:: EXERCISE DESCRIPTION ::
Print nothing but the lines below starting at the line that holds "H:Y102->R near H30, I31" and ending at the line that holds "Structure prediction before", including both, each exactly as written.

[DATA SHOWN — start]

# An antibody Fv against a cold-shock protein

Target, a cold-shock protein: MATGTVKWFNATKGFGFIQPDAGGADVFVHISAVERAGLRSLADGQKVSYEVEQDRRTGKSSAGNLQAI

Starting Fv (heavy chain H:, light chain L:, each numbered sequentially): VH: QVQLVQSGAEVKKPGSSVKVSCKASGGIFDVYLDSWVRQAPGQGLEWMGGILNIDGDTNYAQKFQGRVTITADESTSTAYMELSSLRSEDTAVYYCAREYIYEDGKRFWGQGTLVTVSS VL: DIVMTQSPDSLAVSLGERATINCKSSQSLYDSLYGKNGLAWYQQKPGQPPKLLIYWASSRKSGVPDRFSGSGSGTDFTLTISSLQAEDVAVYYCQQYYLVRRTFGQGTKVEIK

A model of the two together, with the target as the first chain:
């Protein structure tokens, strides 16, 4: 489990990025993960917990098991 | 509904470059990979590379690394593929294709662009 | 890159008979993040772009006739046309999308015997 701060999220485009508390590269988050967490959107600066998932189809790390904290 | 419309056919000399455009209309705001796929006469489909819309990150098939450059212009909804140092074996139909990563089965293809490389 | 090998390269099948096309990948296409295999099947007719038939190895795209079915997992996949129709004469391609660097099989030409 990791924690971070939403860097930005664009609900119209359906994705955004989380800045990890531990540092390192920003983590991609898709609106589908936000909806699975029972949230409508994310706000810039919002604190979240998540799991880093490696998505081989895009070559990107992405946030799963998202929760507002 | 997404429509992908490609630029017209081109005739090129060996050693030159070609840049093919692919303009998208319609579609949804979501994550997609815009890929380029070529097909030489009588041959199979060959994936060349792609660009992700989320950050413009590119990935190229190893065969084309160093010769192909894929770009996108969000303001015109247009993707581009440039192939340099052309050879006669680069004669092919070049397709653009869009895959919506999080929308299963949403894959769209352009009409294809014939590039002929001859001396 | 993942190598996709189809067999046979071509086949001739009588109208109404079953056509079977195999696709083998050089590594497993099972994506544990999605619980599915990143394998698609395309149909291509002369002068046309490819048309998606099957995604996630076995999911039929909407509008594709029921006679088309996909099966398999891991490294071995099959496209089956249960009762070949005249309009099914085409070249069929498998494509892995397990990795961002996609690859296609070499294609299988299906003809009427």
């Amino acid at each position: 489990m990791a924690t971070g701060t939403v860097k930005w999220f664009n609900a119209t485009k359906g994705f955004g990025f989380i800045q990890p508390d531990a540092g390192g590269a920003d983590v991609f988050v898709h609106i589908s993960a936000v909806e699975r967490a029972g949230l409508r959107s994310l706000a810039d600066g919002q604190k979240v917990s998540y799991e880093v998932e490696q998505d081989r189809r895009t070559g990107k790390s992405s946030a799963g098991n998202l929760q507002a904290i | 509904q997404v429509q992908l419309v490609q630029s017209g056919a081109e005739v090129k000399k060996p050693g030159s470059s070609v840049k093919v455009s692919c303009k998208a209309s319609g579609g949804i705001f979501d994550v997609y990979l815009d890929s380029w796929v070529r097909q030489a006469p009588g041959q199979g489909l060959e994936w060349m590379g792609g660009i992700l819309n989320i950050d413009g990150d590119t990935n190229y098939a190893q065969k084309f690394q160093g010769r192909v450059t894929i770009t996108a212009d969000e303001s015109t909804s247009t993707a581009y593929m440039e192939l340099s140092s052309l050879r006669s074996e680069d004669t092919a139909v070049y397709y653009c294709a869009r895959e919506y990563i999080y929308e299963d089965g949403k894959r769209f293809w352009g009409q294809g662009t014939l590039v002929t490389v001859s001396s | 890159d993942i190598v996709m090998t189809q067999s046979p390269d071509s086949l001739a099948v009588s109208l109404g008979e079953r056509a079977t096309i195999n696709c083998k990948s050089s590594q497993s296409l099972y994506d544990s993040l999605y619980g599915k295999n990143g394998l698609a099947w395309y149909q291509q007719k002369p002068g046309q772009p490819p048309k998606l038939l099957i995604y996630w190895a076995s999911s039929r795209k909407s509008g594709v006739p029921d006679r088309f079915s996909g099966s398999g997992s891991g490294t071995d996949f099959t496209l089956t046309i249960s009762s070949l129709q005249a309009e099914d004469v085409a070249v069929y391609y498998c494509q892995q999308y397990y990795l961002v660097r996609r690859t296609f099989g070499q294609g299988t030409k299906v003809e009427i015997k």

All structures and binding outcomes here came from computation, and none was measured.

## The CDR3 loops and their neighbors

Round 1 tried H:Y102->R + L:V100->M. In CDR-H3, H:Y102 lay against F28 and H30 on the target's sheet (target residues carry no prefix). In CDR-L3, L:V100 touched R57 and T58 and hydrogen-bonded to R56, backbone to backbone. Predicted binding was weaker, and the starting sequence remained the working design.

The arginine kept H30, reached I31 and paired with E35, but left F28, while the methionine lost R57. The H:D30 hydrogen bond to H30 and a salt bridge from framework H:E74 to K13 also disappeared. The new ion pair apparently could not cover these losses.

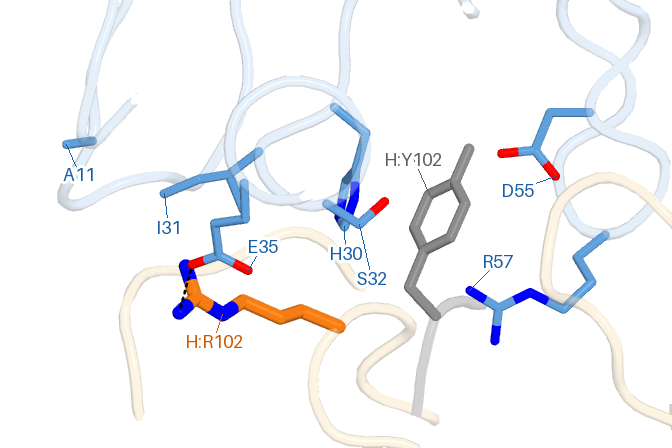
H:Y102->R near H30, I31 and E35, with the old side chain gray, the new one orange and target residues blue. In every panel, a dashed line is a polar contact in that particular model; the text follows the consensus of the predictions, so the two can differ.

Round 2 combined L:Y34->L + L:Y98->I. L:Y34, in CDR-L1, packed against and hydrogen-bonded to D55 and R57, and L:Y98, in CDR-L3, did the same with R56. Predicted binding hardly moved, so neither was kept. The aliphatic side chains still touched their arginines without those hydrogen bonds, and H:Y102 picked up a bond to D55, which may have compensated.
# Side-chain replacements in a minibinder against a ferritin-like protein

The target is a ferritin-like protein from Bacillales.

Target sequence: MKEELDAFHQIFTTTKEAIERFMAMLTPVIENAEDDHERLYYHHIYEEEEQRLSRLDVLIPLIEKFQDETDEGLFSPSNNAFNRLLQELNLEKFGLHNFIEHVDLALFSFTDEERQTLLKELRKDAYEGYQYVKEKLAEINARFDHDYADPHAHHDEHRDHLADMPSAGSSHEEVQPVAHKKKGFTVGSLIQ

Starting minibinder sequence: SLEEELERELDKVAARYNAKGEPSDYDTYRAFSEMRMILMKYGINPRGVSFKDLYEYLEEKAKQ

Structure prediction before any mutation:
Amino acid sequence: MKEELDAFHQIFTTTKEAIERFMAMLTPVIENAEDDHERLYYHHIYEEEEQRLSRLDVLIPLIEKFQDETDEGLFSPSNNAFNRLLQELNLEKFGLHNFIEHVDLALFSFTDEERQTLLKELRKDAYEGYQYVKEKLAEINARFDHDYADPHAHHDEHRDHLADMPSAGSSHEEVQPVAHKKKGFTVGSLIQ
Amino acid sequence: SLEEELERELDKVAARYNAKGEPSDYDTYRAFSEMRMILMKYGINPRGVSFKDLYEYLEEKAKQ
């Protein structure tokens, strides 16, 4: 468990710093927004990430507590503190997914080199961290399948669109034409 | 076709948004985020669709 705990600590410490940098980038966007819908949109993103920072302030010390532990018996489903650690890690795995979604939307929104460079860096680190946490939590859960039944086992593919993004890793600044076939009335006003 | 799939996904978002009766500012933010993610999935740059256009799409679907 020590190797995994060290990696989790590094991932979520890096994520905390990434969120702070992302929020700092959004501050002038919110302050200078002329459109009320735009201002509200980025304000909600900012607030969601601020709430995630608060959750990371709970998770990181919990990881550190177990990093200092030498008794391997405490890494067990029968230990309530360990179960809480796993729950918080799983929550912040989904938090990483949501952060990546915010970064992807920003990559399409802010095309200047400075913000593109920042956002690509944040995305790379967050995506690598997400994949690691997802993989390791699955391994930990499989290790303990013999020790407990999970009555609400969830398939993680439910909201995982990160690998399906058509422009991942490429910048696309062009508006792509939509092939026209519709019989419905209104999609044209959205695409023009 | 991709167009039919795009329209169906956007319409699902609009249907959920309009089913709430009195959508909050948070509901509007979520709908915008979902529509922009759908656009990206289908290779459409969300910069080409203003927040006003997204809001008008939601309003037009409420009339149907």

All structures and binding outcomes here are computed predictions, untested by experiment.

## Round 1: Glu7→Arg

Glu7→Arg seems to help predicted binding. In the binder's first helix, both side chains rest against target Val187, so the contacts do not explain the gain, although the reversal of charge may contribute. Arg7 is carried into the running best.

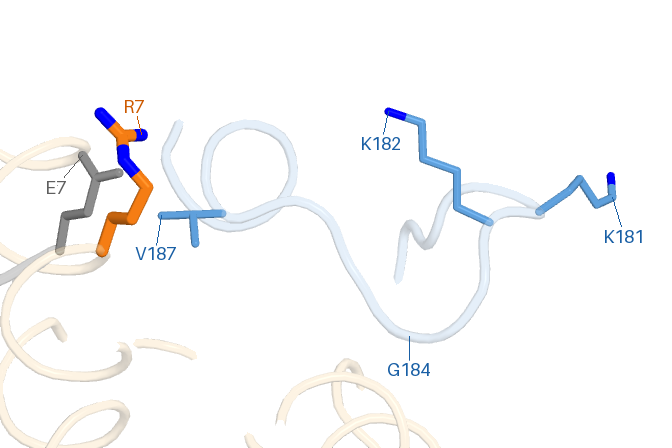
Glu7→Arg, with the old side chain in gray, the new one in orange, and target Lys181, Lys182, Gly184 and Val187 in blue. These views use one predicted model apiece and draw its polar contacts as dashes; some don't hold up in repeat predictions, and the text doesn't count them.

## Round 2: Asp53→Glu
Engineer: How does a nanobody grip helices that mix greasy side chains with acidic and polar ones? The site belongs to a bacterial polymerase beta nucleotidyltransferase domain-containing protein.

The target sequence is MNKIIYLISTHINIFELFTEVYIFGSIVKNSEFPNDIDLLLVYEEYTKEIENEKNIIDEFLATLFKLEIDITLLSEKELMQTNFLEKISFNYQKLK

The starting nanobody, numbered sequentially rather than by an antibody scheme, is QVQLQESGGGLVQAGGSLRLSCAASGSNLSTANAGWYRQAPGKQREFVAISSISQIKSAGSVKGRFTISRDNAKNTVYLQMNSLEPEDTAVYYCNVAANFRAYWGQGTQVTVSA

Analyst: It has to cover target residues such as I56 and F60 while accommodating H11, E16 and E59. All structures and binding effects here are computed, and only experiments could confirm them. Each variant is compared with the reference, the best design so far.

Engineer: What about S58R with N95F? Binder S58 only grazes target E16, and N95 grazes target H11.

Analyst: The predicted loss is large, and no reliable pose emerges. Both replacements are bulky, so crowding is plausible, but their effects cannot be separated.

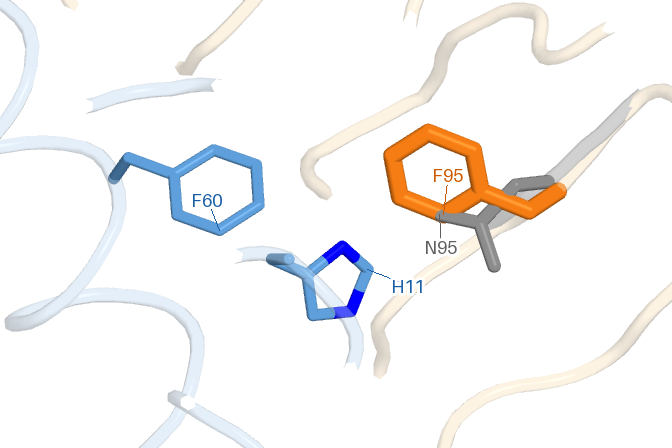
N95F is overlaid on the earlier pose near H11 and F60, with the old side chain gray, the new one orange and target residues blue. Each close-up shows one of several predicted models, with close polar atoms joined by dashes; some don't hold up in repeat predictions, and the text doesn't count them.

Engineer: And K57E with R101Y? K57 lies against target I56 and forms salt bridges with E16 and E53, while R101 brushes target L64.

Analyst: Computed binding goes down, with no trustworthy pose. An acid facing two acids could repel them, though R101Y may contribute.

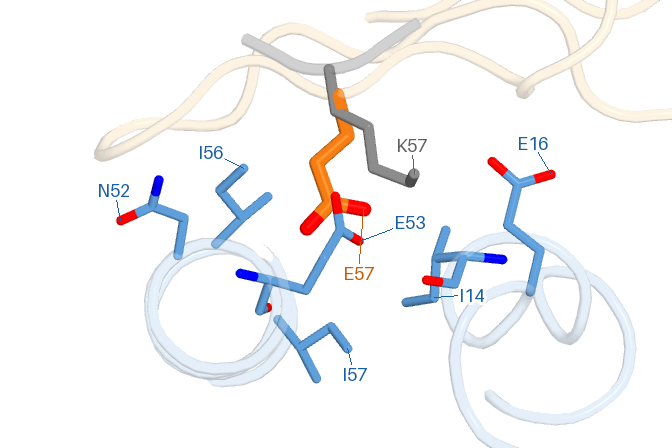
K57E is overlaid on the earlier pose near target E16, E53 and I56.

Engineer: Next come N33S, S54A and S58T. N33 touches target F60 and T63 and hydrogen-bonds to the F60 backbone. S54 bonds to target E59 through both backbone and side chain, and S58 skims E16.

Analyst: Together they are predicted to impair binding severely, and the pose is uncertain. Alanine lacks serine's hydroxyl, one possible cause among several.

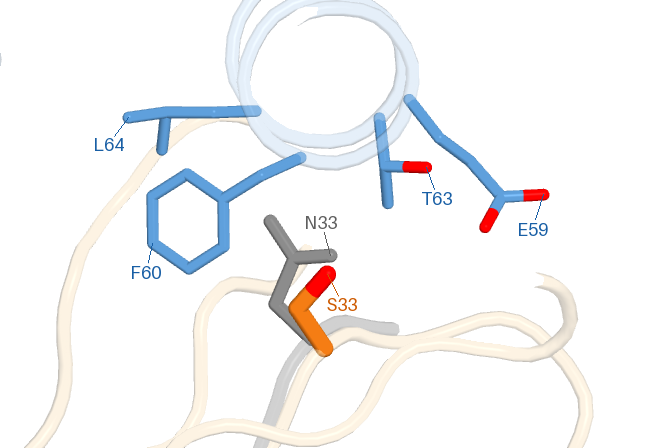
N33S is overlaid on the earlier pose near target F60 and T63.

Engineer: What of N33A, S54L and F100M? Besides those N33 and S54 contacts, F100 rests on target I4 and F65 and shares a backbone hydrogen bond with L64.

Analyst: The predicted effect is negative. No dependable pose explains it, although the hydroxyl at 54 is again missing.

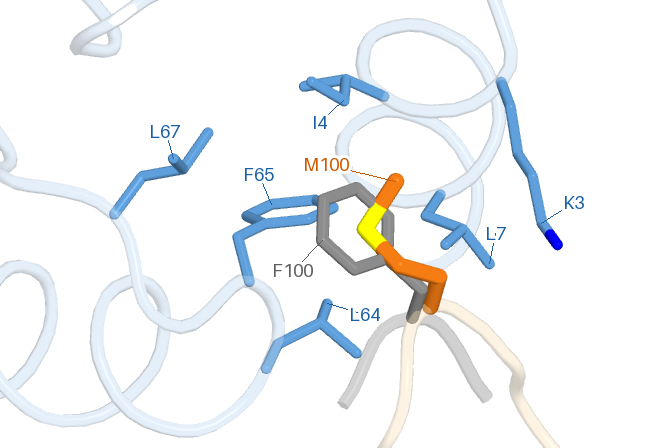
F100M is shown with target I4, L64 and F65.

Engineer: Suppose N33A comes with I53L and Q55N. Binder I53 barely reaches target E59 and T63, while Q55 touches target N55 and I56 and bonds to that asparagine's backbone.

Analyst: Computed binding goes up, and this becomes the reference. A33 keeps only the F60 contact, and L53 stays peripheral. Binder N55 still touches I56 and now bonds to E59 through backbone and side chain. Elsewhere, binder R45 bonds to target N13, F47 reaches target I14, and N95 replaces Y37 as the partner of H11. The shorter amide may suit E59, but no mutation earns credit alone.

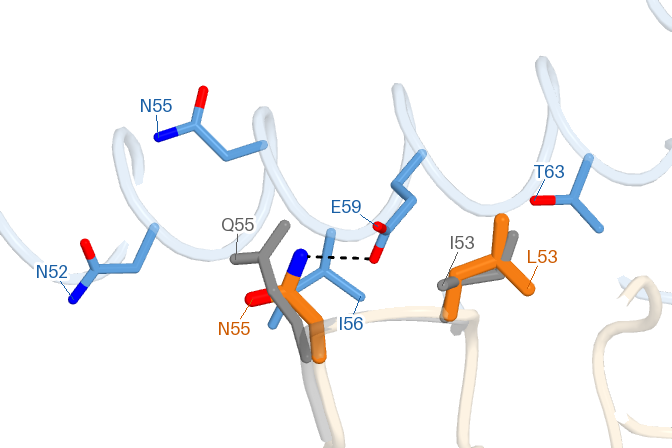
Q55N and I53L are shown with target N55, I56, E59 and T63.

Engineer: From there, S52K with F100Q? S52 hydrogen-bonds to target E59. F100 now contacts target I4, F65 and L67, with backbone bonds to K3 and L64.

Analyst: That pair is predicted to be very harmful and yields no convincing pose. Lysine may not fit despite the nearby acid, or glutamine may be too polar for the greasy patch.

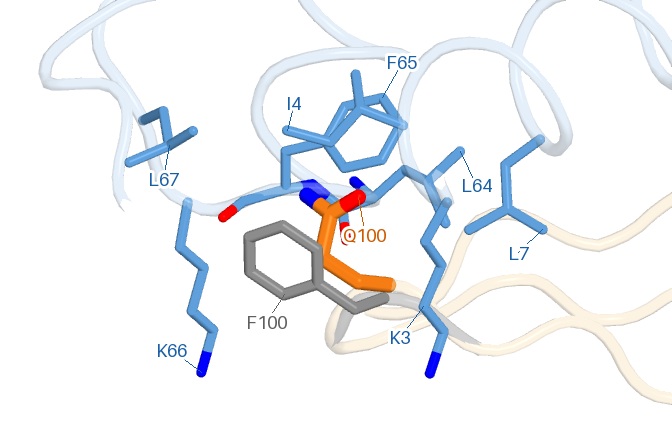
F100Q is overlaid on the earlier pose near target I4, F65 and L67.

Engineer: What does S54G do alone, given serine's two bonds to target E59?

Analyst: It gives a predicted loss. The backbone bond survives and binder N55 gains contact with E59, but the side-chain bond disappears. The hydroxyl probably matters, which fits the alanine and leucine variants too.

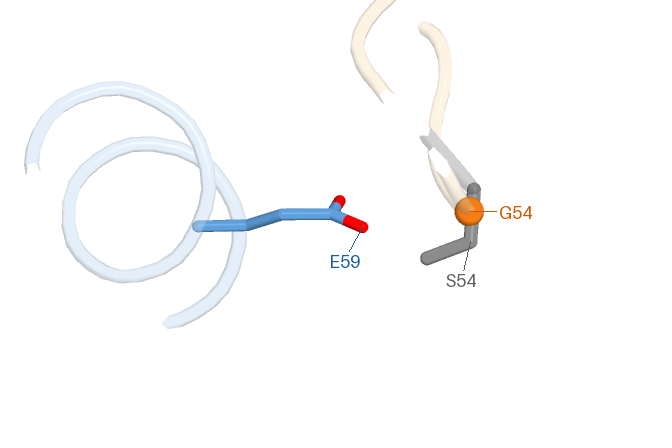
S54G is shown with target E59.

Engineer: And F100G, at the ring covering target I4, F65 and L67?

[DATA SHOWN — finish]

:: TASK RESPONSE ::
H:Y102->R near H30, I31 and E35, with the old side chain gray, the new one orange and target residues blue. In every panel, a dashed line is a polar contact in that particular model; the text follows the consensus of the predictions, so the two can differ.

Round 2 combined L:Y34->L + L:Y98->I. L:Y34, in CDR-L1, packed against and hydrogen-bonded to D55 and R57, and L:Y98, in CDR-L3, did the same with R56. Predicted binding hardly moved, so neither was kept. The aliphatic side chains still touched their arginines without those hydrogen bonds, and H:Y102 picked up a bond to D55, which may have compensated.
# Side-chain replacements in a minibinder against a ferritin-like protein

The target is a ferritin-like protein from Bacillales.

Target sequence: MKEELDAFHQIFTTTKEAIERFMAMLTPVIENAEDDHERLYYHHIYEEEEQRLSRLDVLIPLIEKFQDETDEGLFSPSNNAFNRLLQELNLEKFGLHNFIEHVDLALFSFTDEERQTLLKELRKDAYEGYQYVKEKLAEINARFDHDYADPHAHHDEHRDHLADMPSAGSSHEEVQPVAHKKKGFTVGSLIQ

Starting minibinder sequence: SLEEELERELDKVAARYNAKGEPSDYDTYRAFSEMRMILMKYGINPRGVSFKDLYEYLEEKAKQ

Structure prediction before any mutation:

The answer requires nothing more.